Musically, I would attest that Loona is one of the most consistent girl groups on the scene. Their earlier discography specifically has excellent production quality even if some of it was more experimental in nature. I’m particularly fond of their XX (2019) album and the tracks “Butterfly” and “Where You At”. The attention to detail is obvious on Butterfly even if I find the drop underwhelming. Generally, one of the prime strengths of these tracks is that they make excellent use of vocal overdubs and fading high notes in tandem with airy drum machines and snares. The tracks sound delicately crafted, almost ethereal in presentation. “Voice” off their 12:00 (2020) album generally maintains this spirit with a darker atmosphere.
It appears that Taeyeon has gone through a couple generations of the Westone IEMs over the years, starting with the ES5, upgrading to the ES60 with a red faceplate, and then swapping to another ES60 (the one pictured above) with the mother of pearl faceplate. The ES60 is a 6BA IEM that uses MMCX connectors. As someone who has briefly sampled the Westone lineup, I’ll mostly leave it at this: Taeyeon definitely deserves better! These ES60’s are quite pretty, though, and if frequency response graphs are anything to go by, it’s probably one of the more palatable sounding options in Westone’s lineup.
Taeyeon is likely one of the most impressive vocalists in the industry with her beautiful high notes and consistent live performances. Asking me to choose my favorite tracks from Taeyeon is not a light task because I enjoy so many of them! But gun to my head, I would probably go with “Time Lapse” off of My Voice (2017). The sound design of this track, adjacent to the CD bonus track "Time Spent Walking in Memory", is terrifically paced in terms of spacing and the build-ups. There's also a breathy, analog quality to her voice on this track that flies oh-so-nicely relative to many K-Pop tracks which are artificially sharpened in the upper-midrange.
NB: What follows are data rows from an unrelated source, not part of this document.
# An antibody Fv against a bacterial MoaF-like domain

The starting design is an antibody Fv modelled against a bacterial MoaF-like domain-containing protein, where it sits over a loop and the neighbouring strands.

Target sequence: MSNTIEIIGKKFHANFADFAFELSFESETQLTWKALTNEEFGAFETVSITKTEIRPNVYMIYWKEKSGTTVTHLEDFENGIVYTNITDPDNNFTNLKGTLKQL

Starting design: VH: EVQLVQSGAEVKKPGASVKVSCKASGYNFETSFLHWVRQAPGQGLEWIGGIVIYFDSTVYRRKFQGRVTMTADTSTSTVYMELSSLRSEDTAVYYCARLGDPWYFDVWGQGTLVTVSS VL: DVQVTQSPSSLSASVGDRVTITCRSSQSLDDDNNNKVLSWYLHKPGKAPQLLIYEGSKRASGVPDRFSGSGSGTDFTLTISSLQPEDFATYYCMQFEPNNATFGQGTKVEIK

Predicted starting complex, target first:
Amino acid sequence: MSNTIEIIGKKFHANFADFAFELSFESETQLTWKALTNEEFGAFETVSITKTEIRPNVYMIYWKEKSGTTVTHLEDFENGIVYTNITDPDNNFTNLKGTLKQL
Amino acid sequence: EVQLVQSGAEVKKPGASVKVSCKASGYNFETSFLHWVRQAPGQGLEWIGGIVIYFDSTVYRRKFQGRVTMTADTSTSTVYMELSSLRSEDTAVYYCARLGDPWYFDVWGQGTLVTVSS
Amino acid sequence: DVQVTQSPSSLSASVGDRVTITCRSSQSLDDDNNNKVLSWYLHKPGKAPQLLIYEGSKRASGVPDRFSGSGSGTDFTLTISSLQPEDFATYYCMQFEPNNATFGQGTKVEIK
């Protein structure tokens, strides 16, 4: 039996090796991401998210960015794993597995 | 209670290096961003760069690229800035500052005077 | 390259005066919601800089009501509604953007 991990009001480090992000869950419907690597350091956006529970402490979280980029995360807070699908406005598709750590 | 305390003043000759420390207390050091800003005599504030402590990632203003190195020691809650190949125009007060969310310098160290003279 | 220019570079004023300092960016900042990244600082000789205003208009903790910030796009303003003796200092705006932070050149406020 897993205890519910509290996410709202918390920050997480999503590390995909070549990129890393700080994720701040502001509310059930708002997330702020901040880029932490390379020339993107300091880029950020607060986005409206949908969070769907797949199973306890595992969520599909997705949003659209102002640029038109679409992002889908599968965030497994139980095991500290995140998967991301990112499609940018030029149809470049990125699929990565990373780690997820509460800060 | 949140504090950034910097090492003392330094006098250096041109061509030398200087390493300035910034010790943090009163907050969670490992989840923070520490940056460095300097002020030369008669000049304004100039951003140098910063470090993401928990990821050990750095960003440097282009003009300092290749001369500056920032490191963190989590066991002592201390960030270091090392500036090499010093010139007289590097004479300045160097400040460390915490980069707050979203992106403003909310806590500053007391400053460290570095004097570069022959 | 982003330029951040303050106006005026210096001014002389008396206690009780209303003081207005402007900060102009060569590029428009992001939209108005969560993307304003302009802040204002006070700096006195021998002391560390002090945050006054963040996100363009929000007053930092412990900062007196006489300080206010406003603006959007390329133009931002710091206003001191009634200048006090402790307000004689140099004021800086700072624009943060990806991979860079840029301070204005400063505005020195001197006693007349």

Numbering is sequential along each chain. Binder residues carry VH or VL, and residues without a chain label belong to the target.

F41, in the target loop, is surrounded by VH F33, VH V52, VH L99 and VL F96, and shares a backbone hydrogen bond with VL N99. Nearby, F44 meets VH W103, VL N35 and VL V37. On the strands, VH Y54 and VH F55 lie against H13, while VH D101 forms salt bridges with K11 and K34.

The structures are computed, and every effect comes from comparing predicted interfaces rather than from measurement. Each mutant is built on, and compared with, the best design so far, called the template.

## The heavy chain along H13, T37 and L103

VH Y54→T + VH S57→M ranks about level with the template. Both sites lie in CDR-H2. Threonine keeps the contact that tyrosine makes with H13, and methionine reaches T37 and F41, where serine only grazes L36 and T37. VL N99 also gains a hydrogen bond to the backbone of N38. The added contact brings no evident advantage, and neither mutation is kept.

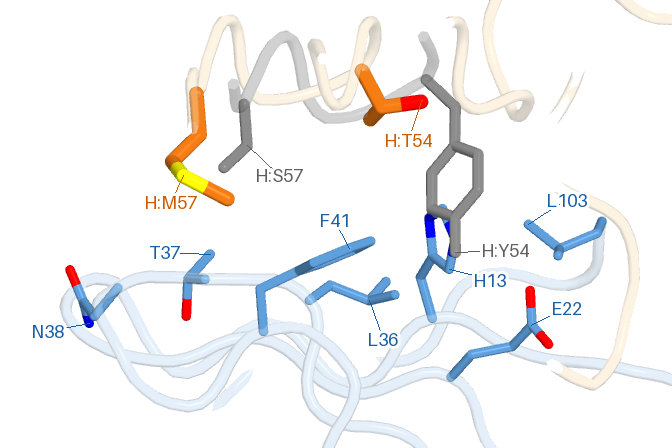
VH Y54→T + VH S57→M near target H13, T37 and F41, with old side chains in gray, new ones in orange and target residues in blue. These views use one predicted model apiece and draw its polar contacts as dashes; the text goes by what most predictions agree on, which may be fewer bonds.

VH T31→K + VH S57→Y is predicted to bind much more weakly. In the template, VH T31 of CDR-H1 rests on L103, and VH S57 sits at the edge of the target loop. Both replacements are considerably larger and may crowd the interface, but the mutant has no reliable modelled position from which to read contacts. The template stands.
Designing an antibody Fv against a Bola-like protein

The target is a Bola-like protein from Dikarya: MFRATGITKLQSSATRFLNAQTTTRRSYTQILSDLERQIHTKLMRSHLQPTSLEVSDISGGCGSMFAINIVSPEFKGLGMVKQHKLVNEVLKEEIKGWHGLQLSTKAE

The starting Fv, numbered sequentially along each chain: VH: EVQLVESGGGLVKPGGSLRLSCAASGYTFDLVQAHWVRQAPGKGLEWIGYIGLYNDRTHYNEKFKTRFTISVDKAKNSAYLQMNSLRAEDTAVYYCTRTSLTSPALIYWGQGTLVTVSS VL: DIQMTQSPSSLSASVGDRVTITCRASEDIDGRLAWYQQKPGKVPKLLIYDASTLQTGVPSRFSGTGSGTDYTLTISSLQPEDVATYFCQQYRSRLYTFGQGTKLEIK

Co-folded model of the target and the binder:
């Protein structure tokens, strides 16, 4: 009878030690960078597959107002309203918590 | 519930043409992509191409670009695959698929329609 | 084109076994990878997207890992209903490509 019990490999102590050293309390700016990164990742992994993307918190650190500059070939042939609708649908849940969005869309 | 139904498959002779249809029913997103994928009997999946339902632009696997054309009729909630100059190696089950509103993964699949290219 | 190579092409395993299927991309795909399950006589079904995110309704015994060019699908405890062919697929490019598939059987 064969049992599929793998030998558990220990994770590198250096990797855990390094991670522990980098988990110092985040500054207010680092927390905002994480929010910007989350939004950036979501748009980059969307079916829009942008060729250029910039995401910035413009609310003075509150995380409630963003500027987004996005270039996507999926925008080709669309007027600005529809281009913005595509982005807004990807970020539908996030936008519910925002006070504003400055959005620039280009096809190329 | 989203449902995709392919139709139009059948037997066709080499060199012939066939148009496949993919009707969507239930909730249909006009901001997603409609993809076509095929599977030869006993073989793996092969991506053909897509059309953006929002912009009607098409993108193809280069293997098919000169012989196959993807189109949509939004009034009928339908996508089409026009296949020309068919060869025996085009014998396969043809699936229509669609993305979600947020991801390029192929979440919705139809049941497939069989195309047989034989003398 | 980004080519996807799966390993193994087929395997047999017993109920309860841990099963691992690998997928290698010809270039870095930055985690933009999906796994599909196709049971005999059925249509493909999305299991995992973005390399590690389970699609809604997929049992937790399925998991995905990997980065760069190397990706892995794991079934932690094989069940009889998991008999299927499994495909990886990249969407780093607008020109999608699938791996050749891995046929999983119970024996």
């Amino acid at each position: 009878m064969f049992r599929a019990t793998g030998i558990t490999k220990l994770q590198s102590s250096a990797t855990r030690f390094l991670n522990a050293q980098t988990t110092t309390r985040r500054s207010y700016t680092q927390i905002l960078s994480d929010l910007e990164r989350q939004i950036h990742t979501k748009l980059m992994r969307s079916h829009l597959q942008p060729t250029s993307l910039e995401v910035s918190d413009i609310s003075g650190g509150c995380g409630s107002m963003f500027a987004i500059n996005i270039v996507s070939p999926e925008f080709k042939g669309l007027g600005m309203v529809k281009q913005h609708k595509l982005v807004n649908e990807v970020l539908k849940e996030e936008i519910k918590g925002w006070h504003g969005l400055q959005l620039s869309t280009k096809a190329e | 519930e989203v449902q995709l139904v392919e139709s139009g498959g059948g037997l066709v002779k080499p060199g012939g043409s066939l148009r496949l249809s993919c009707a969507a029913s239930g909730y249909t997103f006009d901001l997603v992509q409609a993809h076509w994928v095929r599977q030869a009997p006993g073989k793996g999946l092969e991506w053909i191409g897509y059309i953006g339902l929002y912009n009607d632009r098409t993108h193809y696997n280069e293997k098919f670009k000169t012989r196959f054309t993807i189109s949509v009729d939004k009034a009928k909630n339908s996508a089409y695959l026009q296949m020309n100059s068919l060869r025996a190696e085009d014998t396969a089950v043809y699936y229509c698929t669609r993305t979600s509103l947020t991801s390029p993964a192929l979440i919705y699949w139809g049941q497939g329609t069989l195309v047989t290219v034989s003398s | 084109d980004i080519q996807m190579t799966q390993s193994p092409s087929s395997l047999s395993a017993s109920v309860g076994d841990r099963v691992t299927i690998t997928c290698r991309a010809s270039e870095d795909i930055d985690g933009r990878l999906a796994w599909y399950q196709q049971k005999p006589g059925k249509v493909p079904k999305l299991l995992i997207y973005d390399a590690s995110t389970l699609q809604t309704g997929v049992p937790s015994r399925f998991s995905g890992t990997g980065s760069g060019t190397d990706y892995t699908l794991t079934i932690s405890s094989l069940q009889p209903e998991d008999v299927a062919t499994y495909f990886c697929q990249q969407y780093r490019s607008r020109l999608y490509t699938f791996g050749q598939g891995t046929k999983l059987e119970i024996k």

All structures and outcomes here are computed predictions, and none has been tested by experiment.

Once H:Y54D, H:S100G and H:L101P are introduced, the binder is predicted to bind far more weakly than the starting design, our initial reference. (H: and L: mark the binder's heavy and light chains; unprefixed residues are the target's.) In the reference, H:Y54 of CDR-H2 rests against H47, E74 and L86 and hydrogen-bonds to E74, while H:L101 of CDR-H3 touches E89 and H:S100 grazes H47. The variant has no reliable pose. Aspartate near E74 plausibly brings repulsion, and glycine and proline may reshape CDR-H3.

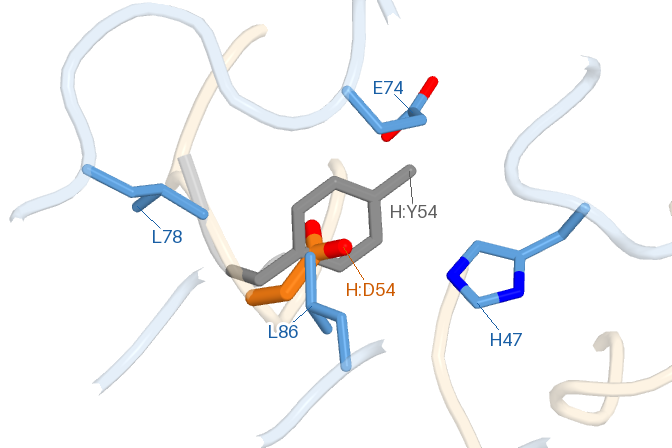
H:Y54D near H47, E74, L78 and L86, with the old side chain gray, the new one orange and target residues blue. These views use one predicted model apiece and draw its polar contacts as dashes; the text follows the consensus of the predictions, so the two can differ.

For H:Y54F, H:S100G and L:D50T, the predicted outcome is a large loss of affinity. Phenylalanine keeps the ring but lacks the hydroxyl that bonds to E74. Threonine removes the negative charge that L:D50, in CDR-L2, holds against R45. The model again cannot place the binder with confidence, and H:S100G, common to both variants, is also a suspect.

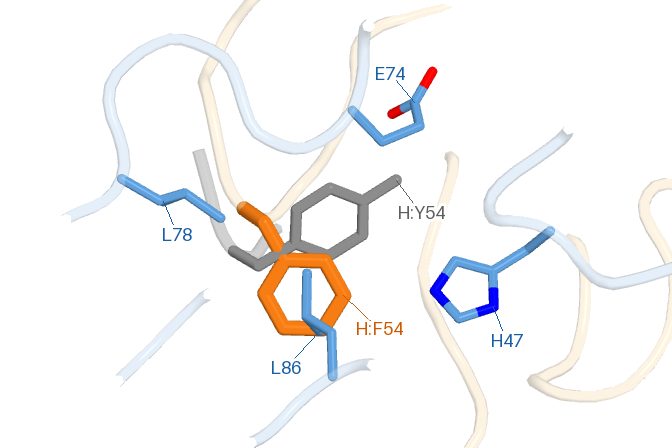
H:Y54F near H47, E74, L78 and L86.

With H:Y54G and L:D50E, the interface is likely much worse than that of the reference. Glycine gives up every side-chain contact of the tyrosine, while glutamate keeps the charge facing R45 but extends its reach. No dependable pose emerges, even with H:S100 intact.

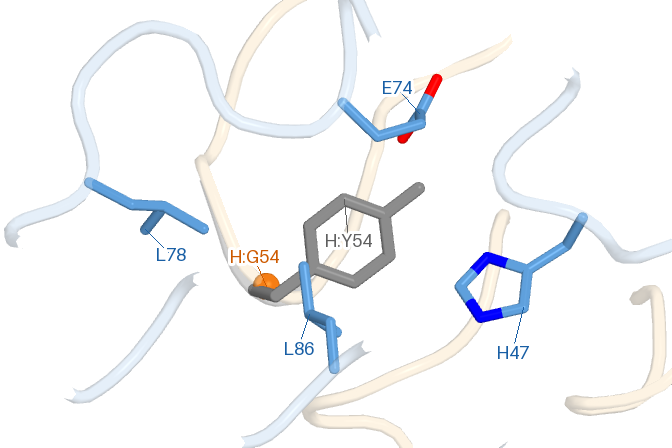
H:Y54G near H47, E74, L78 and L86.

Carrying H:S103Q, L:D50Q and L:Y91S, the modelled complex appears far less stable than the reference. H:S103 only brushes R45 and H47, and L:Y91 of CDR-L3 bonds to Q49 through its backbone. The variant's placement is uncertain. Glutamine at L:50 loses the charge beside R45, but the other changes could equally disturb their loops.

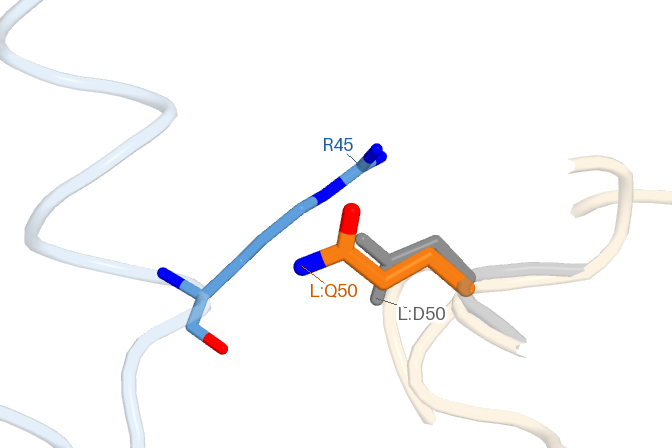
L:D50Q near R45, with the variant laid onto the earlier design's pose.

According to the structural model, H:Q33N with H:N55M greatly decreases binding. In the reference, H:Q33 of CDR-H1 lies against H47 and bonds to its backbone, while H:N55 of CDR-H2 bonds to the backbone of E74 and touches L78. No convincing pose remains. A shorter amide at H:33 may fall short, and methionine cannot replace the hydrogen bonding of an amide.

Moving back to the analysis of SoundCat's Instagram, I actually ended up putting way more time into this pet project than I thought I would, so now I'm faced with the question of where I want to take it in the future. Ideally, I would combine both scraping methods - or find some way to link them - but this isn't feasible because of the increasing difficulty of scraping Instagram. I think what first comes to mind, then, is cleaning up the repository and taking it to a more visual state, as I currently have about 10,000 photos of artists' CIEMs from SoundCat's gallery just sitting on my computer. If there was a way to create a lookup with the photos, I think that would be an incredible tool because searching Google and Instagram for individual artist's IEMs just ain't it.
In any case, this article has been really exciting for me to write because it's basically at the intersection of three of my interests: IEMs, K-Pop, and data analysis. I hope that I've been able to communicate if only a smidge of my enthusiasm for the IEMs used in K-Pop because I think it's something quite interesting that isn't talked about often amidst all the merchandise we purchase to support our favorite artists. And again, many CIEMs are purchased for K-Pop artists - especially rookie ones - directly through the support of fans. Now think about how cool it would be to see your favorite artist using an IEM of your choice!